The growth is being driven by a wider spectrum of companies than just traditional media, including digital specialists, tech companies, and direct advertisers.

The findings demonstrate how new technology is improving most areas of internet advertising. Improved advertising formats – such as the ‘Rising Stars’ identified by the Interactive Advertising Bureau in the US – are making internet display more interactive and attention-grabbing, with consumers more likely to view, remember and interact with them than older formats.

Meanwhile programmatic buying is evolving to allow more sophisticated and efficient targeting of display audiences, and is becoming better at delivering premium, brand building experiences.

From the perspective of a recruitment professional, all 4 of the above growth markets are set to expand significantly during the remainder of 2014 and well into 2015. This will translate into a high demand for specfic skill-sets and highly specialised staff. Globally, our habits are changing; the way we watch television (or to use more modern terminology “consume entertainment”) continues to evolve. The way we make purchases and in particular the buying process is evolving to become faster, more streamlined, more efficient and with clever psychology built in (think consumer data, analytics and recommendations.)

The technology industry moves quickly not only by reputation, but also by necessity. It’s likely that we will see newly defined roles appearing in order to deal with the ever changing face of the industry.
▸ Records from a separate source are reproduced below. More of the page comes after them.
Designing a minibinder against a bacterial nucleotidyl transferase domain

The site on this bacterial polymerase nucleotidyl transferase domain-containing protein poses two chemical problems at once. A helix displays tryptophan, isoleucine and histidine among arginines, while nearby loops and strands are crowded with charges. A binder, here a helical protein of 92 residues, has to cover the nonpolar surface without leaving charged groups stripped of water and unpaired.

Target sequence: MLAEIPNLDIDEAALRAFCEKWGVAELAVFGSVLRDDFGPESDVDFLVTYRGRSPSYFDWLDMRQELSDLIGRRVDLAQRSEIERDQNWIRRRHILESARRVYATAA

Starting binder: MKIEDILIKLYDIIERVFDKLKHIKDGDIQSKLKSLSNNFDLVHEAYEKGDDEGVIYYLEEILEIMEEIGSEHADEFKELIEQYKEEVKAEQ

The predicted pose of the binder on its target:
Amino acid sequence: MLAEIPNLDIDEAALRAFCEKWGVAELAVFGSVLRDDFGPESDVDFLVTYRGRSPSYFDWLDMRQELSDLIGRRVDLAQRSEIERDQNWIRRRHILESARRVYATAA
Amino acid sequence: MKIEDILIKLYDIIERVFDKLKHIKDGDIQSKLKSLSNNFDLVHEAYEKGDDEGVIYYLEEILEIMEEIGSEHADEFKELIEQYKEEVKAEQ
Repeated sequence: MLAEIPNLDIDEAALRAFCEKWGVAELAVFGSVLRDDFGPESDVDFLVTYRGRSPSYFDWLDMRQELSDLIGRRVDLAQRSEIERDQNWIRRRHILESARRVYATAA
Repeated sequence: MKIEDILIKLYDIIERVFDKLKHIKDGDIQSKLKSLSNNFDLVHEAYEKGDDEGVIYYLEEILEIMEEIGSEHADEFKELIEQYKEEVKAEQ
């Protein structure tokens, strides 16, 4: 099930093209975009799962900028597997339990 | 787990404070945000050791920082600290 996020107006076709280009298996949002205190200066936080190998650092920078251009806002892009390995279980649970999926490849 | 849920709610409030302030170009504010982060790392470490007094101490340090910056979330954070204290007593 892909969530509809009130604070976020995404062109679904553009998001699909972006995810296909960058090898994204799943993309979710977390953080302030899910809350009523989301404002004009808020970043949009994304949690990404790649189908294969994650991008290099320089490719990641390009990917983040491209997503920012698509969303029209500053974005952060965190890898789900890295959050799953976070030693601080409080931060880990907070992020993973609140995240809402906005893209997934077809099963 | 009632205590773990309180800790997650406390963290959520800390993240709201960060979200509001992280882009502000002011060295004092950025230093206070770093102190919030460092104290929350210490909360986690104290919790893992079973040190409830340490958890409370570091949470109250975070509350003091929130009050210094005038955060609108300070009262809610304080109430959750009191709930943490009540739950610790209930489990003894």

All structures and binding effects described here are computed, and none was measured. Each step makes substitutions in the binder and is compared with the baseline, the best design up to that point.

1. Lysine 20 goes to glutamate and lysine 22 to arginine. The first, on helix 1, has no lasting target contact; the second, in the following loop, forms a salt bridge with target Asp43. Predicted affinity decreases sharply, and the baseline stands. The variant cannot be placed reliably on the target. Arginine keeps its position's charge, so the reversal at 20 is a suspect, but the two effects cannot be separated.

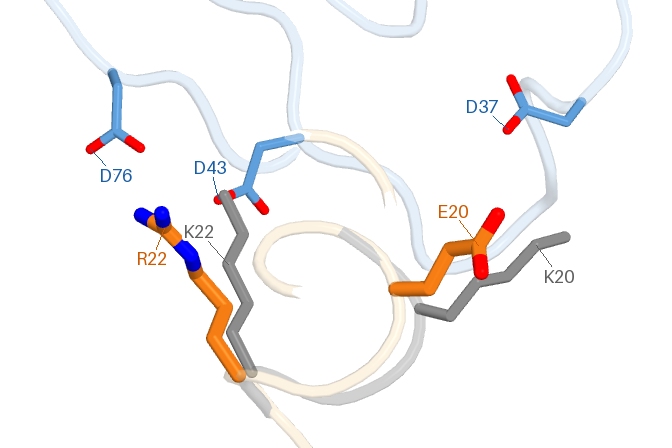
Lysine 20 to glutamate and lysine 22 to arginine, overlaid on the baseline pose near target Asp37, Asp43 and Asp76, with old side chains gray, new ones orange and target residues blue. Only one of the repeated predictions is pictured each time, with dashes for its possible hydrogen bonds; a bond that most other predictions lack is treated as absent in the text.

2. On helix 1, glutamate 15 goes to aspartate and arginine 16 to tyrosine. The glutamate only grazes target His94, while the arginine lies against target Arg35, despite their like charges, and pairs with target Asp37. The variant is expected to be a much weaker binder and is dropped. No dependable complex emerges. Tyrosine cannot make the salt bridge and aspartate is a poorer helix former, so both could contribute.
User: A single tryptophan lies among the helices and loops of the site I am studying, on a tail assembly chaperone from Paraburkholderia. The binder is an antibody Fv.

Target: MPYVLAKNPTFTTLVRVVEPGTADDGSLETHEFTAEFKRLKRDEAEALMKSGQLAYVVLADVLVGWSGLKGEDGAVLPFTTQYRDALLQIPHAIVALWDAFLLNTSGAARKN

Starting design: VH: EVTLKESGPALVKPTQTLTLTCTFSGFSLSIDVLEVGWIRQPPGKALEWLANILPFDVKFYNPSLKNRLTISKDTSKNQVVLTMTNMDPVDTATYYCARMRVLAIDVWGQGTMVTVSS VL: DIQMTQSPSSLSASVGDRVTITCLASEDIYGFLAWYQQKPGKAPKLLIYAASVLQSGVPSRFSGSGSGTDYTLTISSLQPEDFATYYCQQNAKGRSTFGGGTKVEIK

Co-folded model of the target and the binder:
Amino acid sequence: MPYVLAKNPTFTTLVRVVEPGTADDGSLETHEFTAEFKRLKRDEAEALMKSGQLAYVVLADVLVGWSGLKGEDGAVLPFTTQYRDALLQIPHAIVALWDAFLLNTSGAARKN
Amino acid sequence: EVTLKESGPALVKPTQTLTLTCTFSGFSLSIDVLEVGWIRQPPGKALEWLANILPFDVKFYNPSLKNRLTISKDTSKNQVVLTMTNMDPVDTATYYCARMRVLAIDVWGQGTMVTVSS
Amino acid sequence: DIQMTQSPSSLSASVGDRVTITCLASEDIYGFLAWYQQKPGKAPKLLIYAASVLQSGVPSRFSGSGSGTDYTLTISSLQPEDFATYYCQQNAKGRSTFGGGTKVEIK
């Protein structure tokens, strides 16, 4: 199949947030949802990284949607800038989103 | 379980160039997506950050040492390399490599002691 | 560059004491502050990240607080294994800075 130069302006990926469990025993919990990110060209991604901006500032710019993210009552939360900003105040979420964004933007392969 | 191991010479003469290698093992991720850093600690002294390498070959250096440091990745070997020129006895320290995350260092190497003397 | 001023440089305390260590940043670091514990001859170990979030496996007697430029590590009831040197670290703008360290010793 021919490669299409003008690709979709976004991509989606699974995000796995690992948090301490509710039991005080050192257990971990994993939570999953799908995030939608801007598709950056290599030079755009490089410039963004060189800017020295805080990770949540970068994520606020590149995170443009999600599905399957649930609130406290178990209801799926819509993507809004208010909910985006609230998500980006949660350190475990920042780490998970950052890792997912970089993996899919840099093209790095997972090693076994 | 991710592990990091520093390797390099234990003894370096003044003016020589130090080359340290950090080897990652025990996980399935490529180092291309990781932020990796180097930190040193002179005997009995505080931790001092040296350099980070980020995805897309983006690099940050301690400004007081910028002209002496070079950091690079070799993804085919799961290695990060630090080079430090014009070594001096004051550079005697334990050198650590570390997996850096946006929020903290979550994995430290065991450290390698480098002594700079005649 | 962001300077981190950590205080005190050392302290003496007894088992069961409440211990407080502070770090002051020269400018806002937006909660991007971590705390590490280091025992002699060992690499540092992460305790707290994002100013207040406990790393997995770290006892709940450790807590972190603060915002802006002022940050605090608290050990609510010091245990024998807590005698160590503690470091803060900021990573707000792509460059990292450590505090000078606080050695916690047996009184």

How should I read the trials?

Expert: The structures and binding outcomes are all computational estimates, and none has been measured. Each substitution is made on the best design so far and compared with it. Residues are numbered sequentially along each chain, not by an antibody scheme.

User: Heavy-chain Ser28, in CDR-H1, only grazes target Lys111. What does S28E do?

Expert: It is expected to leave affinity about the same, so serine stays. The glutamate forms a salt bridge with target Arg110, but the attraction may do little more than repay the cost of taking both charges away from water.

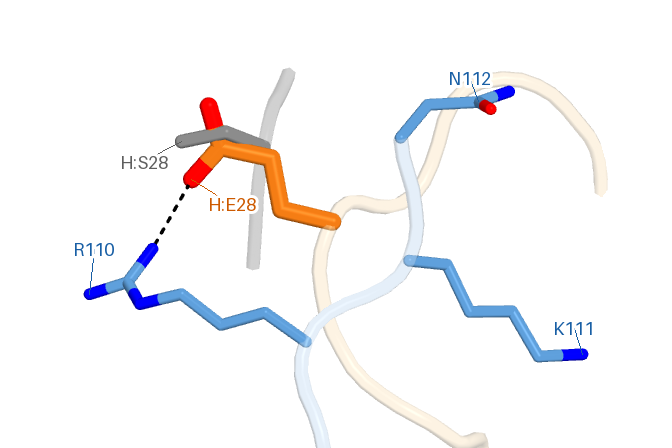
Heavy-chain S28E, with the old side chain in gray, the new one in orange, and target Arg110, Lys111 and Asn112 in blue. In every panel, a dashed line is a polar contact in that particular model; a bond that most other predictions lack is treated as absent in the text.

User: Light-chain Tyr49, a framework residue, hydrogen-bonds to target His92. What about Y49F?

For example, in recent years there has been a move toward providing exceptional levels of customer service, hence the creation of Customer Success themed roles.

Amazon’s incredibly slick logistics operation has created a warehouse environment where armies of employees identify, pick out and prepare items ready for immediate dispatch.

Software Defined Networking (SDN) looks set to fundamentally change IT, affecting everything from provisioning processes to workflows, asset management and even careers in IT. People with DevOps skills are likely to be best positioned to handle the new programmable networks.

The services that are being provided by discovery & comparison engine Funderbeam have appeared on the market in timely fashion – VCs will utilise the search engine to identify new investment opportunities, potentially employees will map out target companies that appear within their chosen field of expertise, whilst entrepreneurs can take a view of both existing and trending technology in order to stay head of the game.

All 4 of the markets discussed above carry strong global relevance and will continue to stay at the forefront of technologies to watch over the coming years.